The historic four-storey store on New Bond Street in Mayfair will close after the retailer – owned by more than 40 descendants of John James Fenwick, who founded the company in 1882 with a single store in Newcastle – sold the property to developers for £430 million.

“I’m actually devastated that it’s closing,” said Rosie Grant, 62, a costume designer, as she visited the store this week to say, “a final, sad farewell.”

“It just has an elegance that you don’t find in other stores. It’s more reserved, it’s classic; It has things you really need. You feel more comfortable than in a giant like Selfridges.”

For as long as she can remember, she has been coming to Fenwick at least twice a month, sometimes three times. “There was always a little something — a hat, a ribbon, a bow — that I could add to a costume to make it a little better,” Grant said.

Grant even took the people she designed for to the store to try on the designs. “They had a nice, discreet dressing room where we could try things out,” she said. Among those she has taken into that dressing room over the years are Olivier Award-winning actress and Sherlock star Lindsay Duncan and Dame Judi Dench.

On this trip, however, Grant Fenwick returned empty-handed. “There was nothing I actually wanted,” she said of the store’s “archive sale,” which promised up to 70% off. “There’s not much in there, most of the floors have already been cleared, it’s a bit scary.”

Sali, also 62, had a much more successful shopping trip. “I got so many bargains,” she said, opening two large dark-green Fenwick paper shopping bags (the bags are listed on eBay for £8 each). “I got a very cute little straw-colored cap that was reduced from £210 to £100, and this [a jeweled headband] for £50 – it was £195.

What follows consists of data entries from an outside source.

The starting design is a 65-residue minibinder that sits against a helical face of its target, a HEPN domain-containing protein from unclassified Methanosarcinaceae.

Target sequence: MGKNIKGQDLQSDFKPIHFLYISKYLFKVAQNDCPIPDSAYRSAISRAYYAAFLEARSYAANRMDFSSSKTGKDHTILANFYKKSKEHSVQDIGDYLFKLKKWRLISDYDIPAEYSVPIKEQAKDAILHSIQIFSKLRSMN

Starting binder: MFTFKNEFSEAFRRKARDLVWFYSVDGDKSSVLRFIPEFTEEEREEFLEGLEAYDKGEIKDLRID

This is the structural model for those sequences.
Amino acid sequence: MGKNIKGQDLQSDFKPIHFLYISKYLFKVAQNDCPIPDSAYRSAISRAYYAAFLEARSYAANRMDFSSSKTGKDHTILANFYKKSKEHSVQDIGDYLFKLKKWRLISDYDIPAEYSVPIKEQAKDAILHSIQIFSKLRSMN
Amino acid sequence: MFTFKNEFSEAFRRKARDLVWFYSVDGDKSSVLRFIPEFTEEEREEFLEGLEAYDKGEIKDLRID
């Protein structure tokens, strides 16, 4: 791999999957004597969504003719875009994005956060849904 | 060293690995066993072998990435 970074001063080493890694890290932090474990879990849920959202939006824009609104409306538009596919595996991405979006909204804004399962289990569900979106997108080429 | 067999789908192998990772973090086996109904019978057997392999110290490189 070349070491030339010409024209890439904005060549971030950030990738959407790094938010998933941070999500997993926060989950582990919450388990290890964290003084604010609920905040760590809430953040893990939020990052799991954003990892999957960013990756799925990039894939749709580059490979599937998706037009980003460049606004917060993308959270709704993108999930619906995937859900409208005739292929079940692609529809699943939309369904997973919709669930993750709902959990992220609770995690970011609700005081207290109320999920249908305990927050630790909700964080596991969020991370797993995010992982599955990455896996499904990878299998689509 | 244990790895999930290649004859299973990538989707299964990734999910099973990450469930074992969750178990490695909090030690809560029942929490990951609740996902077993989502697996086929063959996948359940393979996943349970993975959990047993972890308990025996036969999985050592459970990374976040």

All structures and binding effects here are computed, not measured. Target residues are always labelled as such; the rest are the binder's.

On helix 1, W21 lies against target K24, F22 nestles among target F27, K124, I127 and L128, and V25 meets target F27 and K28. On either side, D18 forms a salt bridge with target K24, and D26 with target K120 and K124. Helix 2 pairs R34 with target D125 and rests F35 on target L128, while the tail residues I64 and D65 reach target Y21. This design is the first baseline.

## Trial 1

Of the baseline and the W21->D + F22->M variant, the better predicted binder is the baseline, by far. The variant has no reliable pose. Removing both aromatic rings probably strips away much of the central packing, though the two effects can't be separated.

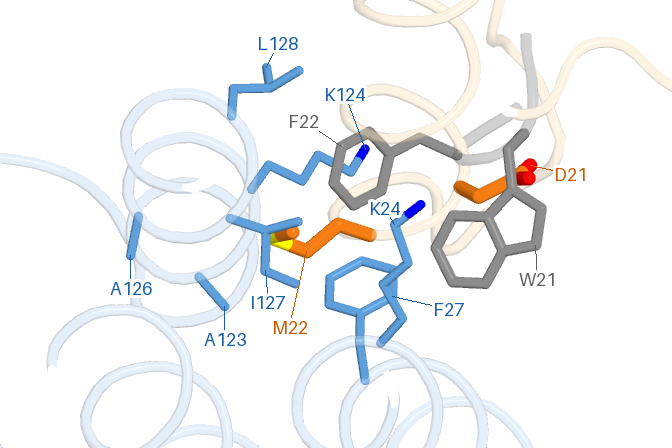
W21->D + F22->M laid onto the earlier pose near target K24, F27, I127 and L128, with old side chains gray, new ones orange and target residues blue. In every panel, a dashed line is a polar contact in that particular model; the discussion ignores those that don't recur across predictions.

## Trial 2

“I am so sad that it’s closing. I have been coming twice a year for 35 years. It’s an institution. But money runs this place, and I guess money talks.”

The Fenwick family put the New Bond Street store which opened in 1891, which opened in 1891, up for sale at the end of 2022, hoping it would fetch up to £500 million. It was sold for £430 million to Lazari Investments, a property development company founded by the late Cyprus-born British billionaire Chris Lazari.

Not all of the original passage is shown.